### WHAT YOU SHOULD DO
Look below for the line with "A: This mutant" and the line with "N28R appears beside"; repeat exactly those two lines and all lines between them, but no pictures.

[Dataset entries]
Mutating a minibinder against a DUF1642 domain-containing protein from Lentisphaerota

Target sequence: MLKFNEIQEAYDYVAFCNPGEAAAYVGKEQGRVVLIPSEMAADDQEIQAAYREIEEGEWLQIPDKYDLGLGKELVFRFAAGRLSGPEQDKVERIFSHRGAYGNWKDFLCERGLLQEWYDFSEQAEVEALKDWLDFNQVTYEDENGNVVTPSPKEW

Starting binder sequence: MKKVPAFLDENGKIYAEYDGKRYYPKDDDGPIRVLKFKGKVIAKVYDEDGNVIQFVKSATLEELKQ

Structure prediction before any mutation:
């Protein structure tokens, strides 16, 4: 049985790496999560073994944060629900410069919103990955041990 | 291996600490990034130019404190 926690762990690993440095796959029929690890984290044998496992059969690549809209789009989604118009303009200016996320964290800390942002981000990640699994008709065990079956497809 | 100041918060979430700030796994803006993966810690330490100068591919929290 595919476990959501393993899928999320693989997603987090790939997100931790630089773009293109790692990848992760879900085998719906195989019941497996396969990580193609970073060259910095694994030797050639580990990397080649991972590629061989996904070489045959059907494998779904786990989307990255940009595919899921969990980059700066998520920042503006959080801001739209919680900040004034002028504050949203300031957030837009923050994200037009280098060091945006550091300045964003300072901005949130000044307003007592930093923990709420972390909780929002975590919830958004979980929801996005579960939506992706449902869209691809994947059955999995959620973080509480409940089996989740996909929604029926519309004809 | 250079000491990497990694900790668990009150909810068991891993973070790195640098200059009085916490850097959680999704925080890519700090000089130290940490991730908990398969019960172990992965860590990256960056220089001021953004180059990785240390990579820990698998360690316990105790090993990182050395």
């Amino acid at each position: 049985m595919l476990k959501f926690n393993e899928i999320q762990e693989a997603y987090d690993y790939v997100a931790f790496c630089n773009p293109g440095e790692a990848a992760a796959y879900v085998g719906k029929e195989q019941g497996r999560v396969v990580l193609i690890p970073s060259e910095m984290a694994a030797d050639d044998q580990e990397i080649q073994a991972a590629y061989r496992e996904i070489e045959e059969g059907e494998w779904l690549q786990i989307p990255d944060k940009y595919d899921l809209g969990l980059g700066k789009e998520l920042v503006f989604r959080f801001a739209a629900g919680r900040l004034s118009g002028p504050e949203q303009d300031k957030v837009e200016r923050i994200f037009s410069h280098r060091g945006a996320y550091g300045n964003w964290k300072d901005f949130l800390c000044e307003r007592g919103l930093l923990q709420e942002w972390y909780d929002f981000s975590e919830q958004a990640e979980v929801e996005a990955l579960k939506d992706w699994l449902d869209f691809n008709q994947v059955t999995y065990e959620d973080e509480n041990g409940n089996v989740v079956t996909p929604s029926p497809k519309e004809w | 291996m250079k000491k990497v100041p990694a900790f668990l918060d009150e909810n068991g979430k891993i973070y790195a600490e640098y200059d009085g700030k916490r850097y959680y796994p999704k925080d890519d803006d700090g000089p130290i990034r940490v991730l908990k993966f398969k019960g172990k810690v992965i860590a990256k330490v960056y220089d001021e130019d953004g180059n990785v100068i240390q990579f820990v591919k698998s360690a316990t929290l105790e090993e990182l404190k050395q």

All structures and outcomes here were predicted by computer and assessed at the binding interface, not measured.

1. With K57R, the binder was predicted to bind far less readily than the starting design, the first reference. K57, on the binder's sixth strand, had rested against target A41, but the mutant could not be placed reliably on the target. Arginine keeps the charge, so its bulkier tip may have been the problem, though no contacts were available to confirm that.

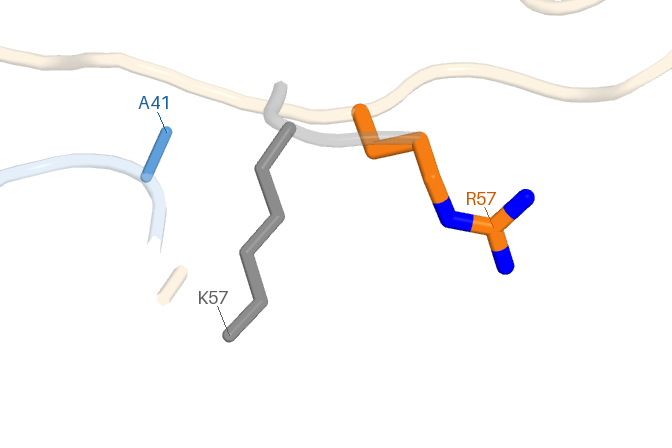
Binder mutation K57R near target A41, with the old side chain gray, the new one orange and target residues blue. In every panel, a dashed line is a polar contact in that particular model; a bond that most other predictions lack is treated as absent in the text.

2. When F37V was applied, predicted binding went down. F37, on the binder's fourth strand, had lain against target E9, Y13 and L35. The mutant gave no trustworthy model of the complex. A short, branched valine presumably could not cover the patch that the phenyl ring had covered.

* * *

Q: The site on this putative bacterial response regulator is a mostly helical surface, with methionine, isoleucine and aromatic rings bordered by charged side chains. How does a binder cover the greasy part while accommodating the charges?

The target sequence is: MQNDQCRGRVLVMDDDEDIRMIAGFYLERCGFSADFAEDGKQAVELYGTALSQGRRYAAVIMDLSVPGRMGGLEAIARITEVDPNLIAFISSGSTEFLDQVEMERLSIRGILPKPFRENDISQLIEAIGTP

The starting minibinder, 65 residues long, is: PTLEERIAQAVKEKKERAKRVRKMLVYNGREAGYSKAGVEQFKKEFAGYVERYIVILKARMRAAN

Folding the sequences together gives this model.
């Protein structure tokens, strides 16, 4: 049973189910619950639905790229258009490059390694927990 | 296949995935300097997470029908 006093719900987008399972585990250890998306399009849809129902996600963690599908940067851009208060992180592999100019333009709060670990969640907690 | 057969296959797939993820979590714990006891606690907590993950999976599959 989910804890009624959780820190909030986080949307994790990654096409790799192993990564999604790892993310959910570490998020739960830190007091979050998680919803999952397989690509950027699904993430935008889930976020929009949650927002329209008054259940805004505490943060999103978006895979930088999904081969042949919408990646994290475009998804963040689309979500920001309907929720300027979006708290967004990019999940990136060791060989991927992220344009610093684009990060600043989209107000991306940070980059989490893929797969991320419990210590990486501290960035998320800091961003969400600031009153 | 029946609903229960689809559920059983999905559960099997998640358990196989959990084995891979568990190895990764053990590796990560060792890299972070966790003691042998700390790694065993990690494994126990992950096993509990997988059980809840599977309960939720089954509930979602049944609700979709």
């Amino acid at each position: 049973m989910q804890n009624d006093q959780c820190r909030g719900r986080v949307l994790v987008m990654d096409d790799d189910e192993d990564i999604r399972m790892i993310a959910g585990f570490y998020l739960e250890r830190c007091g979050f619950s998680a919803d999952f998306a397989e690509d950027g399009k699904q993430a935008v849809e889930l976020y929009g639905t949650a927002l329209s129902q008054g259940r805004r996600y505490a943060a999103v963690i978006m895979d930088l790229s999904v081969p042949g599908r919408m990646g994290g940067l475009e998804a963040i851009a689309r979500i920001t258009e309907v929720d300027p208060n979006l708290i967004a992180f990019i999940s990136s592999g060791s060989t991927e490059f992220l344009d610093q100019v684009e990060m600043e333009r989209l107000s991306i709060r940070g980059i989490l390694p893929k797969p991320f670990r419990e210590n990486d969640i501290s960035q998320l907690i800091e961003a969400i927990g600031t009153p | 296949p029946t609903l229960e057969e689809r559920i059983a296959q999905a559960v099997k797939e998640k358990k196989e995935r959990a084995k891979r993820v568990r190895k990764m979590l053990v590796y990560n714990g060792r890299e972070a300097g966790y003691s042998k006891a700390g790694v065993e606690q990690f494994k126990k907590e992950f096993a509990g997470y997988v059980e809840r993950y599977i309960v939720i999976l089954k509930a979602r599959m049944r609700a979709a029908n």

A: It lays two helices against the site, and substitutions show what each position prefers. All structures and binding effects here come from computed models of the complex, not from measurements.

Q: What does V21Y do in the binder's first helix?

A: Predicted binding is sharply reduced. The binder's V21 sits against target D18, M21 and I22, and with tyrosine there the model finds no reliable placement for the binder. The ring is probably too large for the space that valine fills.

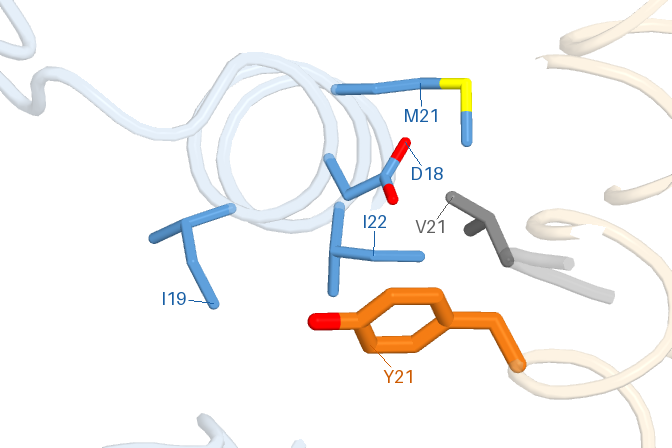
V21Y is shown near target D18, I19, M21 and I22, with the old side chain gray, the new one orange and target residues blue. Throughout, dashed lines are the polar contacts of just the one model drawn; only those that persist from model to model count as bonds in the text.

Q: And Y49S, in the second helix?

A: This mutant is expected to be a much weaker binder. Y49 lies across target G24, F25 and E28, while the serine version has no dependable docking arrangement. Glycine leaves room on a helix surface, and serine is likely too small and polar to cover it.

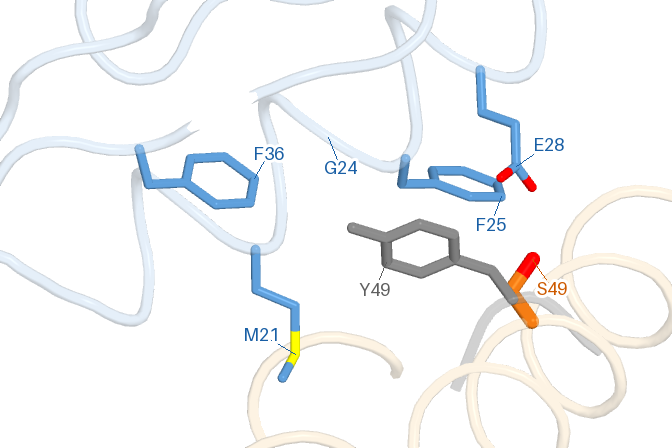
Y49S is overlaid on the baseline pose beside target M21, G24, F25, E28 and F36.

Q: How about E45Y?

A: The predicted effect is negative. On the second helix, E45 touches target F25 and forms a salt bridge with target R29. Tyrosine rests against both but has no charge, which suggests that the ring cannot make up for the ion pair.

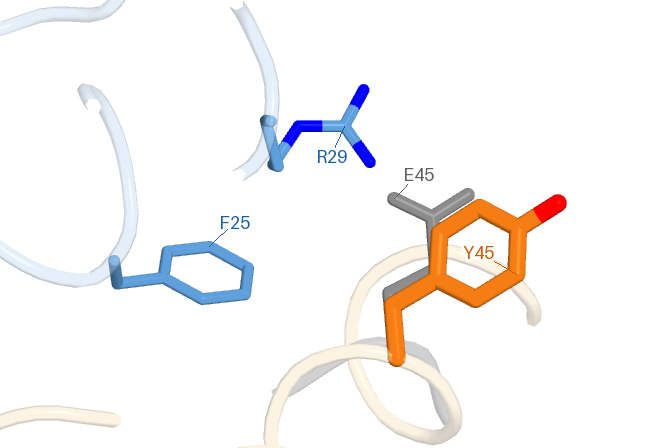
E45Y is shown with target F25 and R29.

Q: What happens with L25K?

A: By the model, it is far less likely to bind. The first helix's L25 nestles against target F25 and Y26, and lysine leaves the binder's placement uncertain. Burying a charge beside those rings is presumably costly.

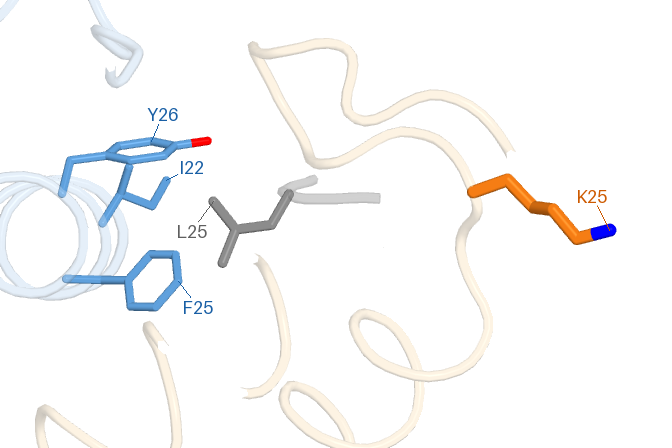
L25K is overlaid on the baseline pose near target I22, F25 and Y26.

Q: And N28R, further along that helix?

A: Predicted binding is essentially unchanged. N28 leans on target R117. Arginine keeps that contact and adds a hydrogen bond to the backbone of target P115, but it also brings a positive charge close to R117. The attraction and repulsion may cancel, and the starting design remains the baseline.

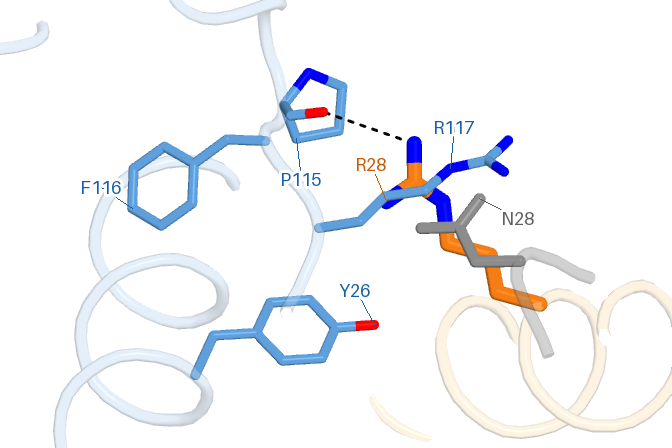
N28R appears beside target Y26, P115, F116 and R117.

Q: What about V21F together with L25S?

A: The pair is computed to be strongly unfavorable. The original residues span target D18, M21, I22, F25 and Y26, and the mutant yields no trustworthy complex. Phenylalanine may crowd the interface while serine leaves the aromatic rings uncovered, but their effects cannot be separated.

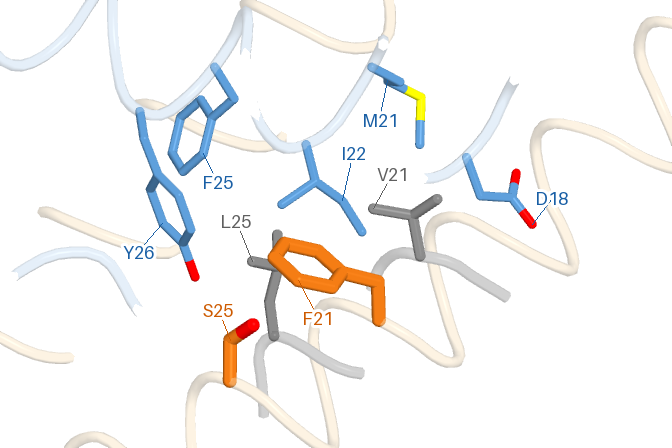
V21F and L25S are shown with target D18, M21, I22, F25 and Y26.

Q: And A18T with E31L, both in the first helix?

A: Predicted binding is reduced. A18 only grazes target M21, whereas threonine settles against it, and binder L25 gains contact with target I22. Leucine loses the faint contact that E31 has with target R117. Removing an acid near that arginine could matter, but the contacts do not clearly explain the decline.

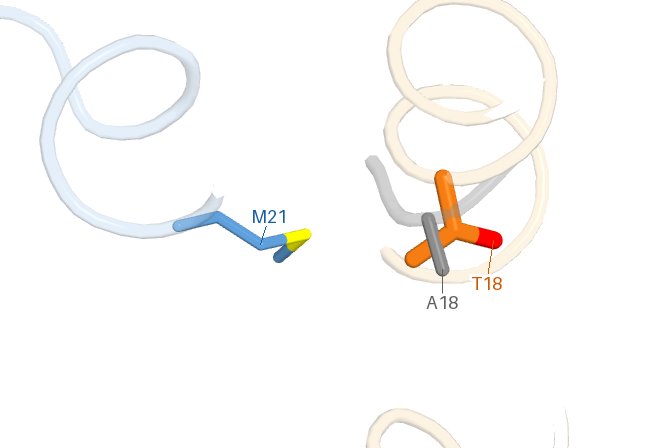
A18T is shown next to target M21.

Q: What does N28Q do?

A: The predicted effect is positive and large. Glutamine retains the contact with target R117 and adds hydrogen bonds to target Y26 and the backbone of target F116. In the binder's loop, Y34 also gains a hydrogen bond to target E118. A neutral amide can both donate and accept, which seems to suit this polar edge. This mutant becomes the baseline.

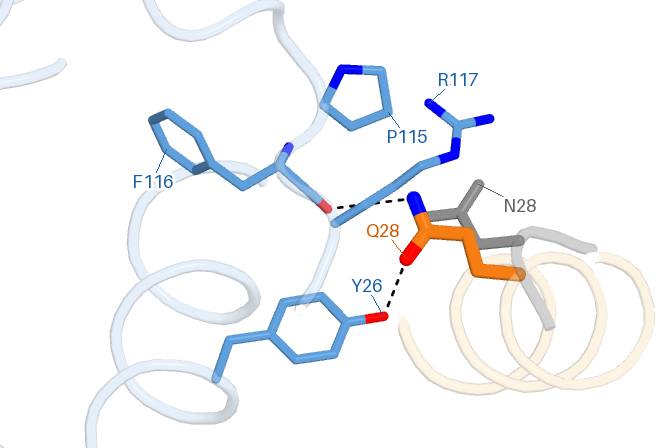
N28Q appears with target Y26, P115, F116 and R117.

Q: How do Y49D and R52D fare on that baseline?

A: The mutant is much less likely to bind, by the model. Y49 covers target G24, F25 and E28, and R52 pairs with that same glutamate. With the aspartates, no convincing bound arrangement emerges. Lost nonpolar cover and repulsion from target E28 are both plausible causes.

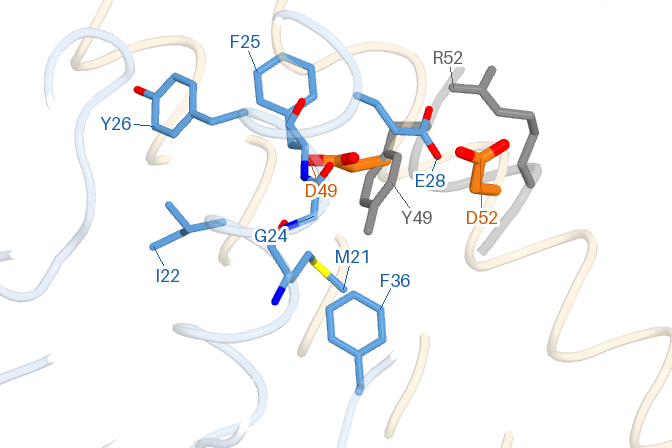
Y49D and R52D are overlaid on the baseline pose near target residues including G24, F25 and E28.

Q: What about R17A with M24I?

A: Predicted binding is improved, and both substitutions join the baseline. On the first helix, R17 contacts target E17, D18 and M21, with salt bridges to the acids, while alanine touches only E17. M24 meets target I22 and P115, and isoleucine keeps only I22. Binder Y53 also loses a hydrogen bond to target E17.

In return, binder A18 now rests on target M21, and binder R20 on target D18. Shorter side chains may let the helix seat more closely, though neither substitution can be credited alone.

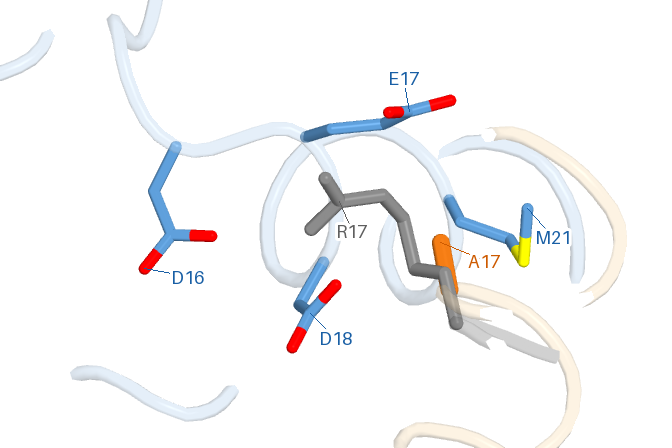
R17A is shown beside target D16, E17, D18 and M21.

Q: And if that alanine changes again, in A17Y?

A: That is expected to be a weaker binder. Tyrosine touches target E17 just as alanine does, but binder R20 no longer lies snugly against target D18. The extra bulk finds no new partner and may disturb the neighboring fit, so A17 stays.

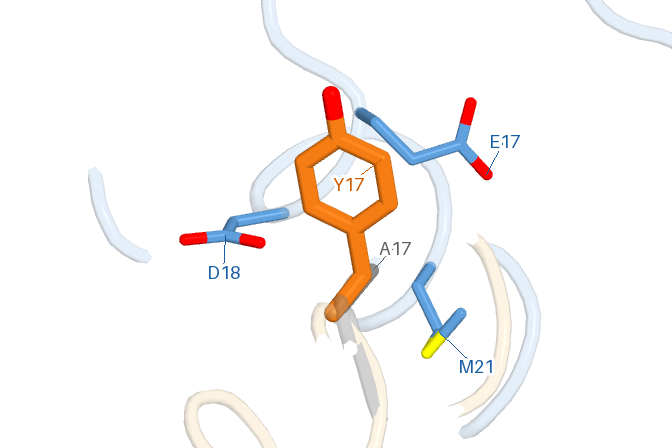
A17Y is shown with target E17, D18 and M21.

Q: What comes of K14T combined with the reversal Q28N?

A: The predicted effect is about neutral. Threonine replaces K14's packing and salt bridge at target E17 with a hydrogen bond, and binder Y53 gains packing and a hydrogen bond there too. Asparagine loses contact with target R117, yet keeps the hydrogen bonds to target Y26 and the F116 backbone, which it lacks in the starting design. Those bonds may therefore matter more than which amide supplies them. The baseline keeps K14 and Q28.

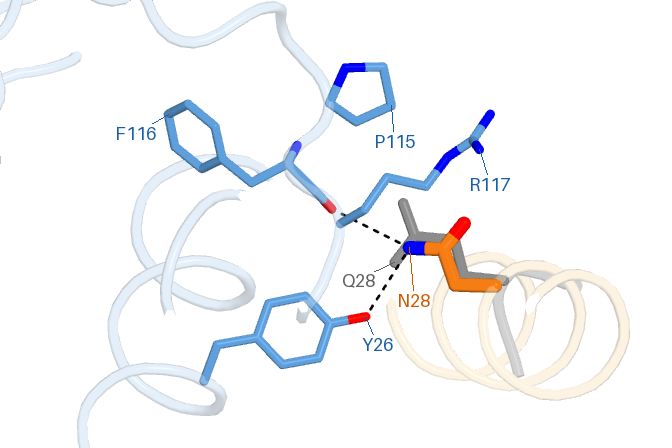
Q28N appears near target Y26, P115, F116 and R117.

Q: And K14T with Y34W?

---

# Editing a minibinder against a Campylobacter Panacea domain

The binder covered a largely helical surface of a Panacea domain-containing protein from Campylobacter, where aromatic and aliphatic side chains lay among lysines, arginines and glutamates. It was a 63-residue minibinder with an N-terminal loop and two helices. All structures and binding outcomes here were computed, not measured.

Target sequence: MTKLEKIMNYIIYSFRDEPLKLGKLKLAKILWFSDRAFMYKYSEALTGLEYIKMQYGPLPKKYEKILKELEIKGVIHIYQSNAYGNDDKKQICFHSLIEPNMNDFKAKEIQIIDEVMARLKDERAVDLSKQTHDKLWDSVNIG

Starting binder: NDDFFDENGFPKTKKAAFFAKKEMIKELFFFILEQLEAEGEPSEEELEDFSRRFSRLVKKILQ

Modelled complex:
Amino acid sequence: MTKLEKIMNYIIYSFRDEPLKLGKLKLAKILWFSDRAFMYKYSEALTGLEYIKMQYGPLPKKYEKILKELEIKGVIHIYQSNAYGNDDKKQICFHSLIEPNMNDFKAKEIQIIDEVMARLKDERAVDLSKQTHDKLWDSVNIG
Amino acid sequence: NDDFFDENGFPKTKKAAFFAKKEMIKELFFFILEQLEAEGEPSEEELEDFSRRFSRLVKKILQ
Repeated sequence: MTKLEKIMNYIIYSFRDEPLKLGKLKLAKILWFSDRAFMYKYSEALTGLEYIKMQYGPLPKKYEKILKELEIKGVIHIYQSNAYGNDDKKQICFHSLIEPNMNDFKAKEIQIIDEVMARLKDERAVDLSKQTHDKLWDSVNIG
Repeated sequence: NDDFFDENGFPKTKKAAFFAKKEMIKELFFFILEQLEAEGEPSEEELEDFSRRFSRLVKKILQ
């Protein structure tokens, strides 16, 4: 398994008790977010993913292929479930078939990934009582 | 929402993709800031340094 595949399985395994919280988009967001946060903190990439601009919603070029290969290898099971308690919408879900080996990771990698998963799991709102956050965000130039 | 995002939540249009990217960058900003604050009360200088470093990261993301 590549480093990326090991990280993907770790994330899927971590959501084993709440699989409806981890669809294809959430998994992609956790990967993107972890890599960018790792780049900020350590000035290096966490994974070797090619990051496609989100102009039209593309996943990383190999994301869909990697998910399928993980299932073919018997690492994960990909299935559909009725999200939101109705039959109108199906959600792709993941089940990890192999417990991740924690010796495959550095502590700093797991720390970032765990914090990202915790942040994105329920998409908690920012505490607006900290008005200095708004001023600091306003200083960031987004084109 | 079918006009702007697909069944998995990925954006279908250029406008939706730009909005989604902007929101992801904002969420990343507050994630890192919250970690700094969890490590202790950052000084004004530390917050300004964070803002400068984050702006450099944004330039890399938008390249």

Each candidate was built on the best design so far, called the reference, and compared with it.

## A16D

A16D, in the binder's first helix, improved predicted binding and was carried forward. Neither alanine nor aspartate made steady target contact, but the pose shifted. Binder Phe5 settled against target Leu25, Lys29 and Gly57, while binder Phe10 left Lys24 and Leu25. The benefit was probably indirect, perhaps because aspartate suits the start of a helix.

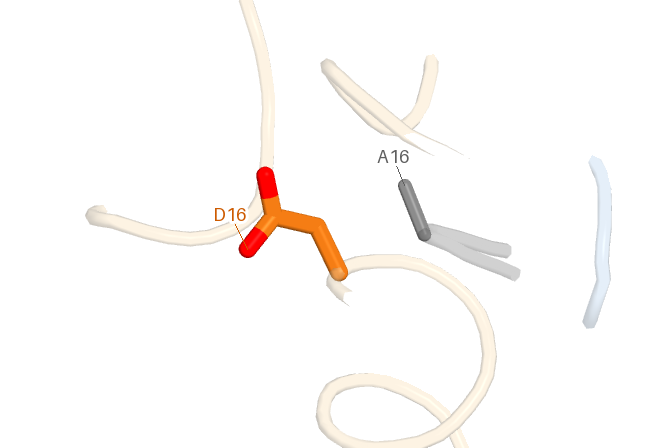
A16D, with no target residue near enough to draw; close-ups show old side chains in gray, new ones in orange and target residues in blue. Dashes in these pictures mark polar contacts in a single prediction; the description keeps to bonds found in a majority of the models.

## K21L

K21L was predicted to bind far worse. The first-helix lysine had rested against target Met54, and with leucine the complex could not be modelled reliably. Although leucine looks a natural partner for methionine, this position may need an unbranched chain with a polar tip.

### YOUR SOLUTION
A: This mutant is expected to be a much weaker binder. Y49 lies across target G24, F25 and E28, while the serine version has no dependable docking arrangement. Glycine leaves room on a helix surface, and serine is likely too small and polar to cover it.

Y49S is overlaid on the baseline pose beside target M21, G24, F25, E28 and F36.

Q: How about E45Y?

A: The predicted effect is negative. On the second helix, E45 touches target F25 and forms a salt bridge with target R29. Tyrosine rests against both but has no charge, which suggests that the ring cannot make up for the ion pair.

E45Y is shown with target F25 and R29.

Q: What happens with L25K?

A: By the model, it is far less likely to bind. The first helix's L25 nestles against target F25 and Y26, and lysine leaves the binder's placement uncertain. Burying a charge beside those rings is presumably costly.

L25K is overlaid on the baseline pose near target I22, F25 and Y26.

Q: And N28R, further along that helix?

A: Predicted binding is essentially unchanged. N28 leans on target R117. Arginine keeps that contact and adds a hydrogen bond to the backbone of target P115, but it also brings a positive charge close to R117. The attraction and repulsion may cancel, and the starting design remains the baseline.

N28R appears beside target Y26, P115, F116 and R117.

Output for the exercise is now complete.